Es de estricta justicia aclarar que, en efecto, Juan José Machain había estado involucrado activamente en una conspiración para derrocarlo y asesinarlo -además de haber participado, en 1811, en una conjura tendiente a reponer en el gobierno a Velazco-; pero ello de ninguna manera atenúa la monstruosidad del doctor Francia de haberlo mantenido en prisión catorce años antes de ejecutarlo. Según el historiador Julio César Chaves, el Dictador había dispuesto la prisión de Machain durante tantos años como hubiese durado su matrimonio con Petrona de Zavala, antes de ser detenido. Terrible.

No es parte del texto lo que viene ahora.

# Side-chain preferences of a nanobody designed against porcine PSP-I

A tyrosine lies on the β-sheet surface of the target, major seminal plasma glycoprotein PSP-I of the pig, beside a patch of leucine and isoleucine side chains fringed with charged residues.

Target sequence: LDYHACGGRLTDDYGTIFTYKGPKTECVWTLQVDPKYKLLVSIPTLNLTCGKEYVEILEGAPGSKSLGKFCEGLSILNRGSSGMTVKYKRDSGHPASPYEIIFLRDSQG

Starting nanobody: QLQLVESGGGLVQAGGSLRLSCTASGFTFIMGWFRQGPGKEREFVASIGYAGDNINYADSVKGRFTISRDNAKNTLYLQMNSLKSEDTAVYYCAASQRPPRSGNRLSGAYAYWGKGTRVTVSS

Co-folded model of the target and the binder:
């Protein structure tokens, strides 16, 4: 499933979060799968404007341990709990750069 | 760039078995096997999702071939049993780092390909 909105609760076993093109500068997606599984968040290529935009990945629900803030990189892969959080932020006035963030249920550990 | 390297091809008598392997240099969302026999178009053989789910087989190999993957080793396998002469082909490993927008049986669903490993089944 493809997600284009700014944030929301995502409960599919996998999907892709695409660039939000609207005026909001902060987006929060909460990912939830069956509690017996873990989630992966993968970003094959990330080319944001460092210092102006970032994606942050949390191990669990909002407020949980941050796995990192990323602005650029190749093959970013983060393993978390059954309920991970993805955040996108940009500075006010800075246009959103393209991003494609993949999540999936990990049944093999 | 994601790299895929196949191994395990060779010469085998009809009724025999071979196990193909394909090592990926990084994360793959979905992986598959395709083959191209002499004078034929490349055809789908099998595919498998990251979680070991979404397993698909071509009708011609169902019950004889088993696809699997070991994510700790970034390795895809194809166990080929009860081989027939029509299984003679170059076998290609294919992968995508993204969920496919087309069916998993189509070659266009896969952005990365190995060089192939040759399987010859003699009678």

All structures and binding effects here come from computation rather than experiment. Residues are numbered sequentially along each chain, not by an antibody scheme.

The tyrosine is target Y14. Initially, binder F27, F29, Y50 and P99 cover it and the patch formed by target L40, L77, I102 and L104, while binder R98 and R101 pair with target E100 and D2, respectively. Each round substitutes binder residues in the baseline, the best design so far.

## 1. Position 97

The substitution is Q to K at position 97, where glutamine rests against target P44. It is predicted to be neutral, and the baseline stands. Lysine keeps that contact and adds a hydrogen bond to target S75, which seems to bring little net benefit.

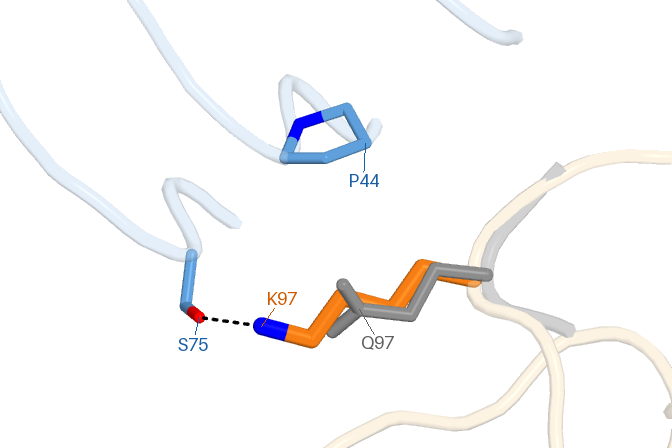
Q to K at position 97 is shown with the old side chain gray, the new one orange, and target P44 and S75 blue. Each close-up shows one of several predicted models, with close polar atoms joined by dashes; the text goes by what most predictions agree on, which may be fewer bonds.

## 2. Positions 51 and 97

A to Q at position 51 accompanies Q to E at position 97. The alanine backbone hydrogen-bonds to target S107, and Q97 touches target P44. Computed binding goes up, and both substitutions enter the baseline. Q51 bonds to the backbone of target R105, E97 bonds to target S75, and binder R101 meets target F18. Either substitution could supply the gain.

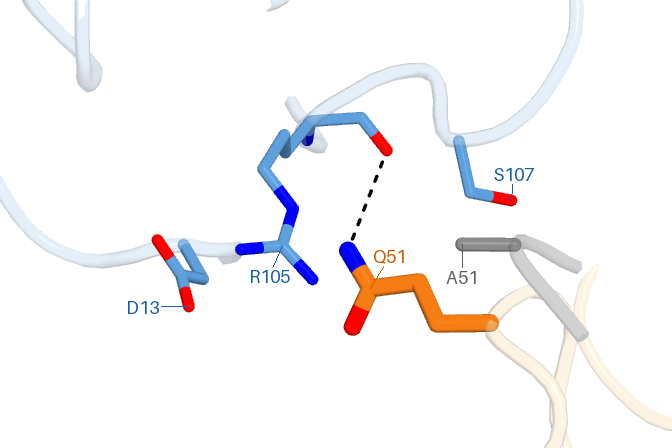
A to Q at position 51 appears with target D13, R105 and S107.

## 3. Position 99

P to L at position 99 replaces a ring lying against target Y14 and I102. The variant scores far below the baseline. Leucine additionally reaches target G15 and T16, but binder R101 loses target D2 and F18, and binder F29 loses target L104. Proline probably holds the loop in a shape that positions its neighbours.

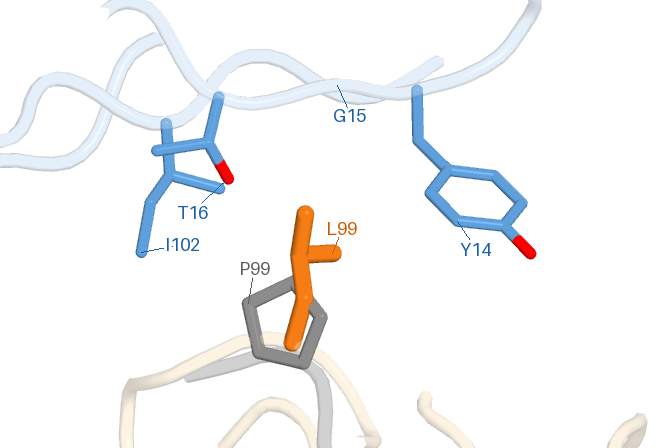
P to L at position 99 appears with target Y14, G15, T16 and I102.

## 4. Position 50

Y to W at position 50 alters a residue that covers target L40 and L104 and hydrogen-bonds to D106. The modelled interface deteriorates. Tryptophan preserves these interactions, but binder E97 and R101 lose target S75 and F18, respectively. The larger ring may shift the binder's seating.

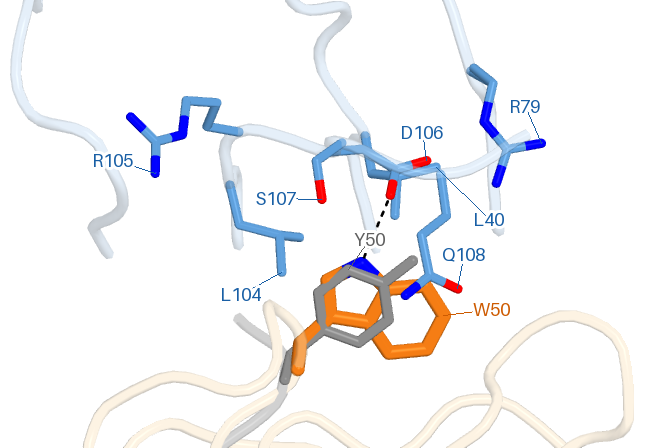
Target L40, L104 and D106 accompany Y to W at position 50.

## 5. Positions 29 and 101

Diversos factores concurrían para que al momento de estallar en Buenos Aires la Revolución de Mayo, la provincia del Paraguay estuviese en condiciones de proclamar su propia independencia respecto a cualquier otro poder, sea éste español, luso-brasilero o... porteño. Su particular situación geográfica, que la hacía proclive al aislamiento, la especial identificación de sus pobladores con el terruño, la influencia de las misiones jesuíticas y el antecedente de la revolución de los comuneros, eran los principales. Así las cosas, no era de extrañar que el Paraguay viera a la expedición militar mandada por la Junta de Buenos Aires con Manuel Belgrano a su frente, como un intento de avasallar su autonomía. De allí la convocatoria en Asunción al congreso del 24 de julio de 1810. Luego, rechazada la fuerza comandada por Belgrano, los paraguayos, de resultas de un movimiento encabezado por Vicente Iturbe y Pedro Caballero, conformaron una junta de gobierno integrada por el propio gobernador Bernardo de Velazco, Juan Zeballos y Gaspar Rodríguez de Francia.
Se iniciaba de ese modo la carrera política del doctor Francia (que ya había tenido algunos otros preliminares, los cuales, por necesarias limitaciones de espacio en el presente artículo me veo precisado a obviar), la cual ya no se detendría.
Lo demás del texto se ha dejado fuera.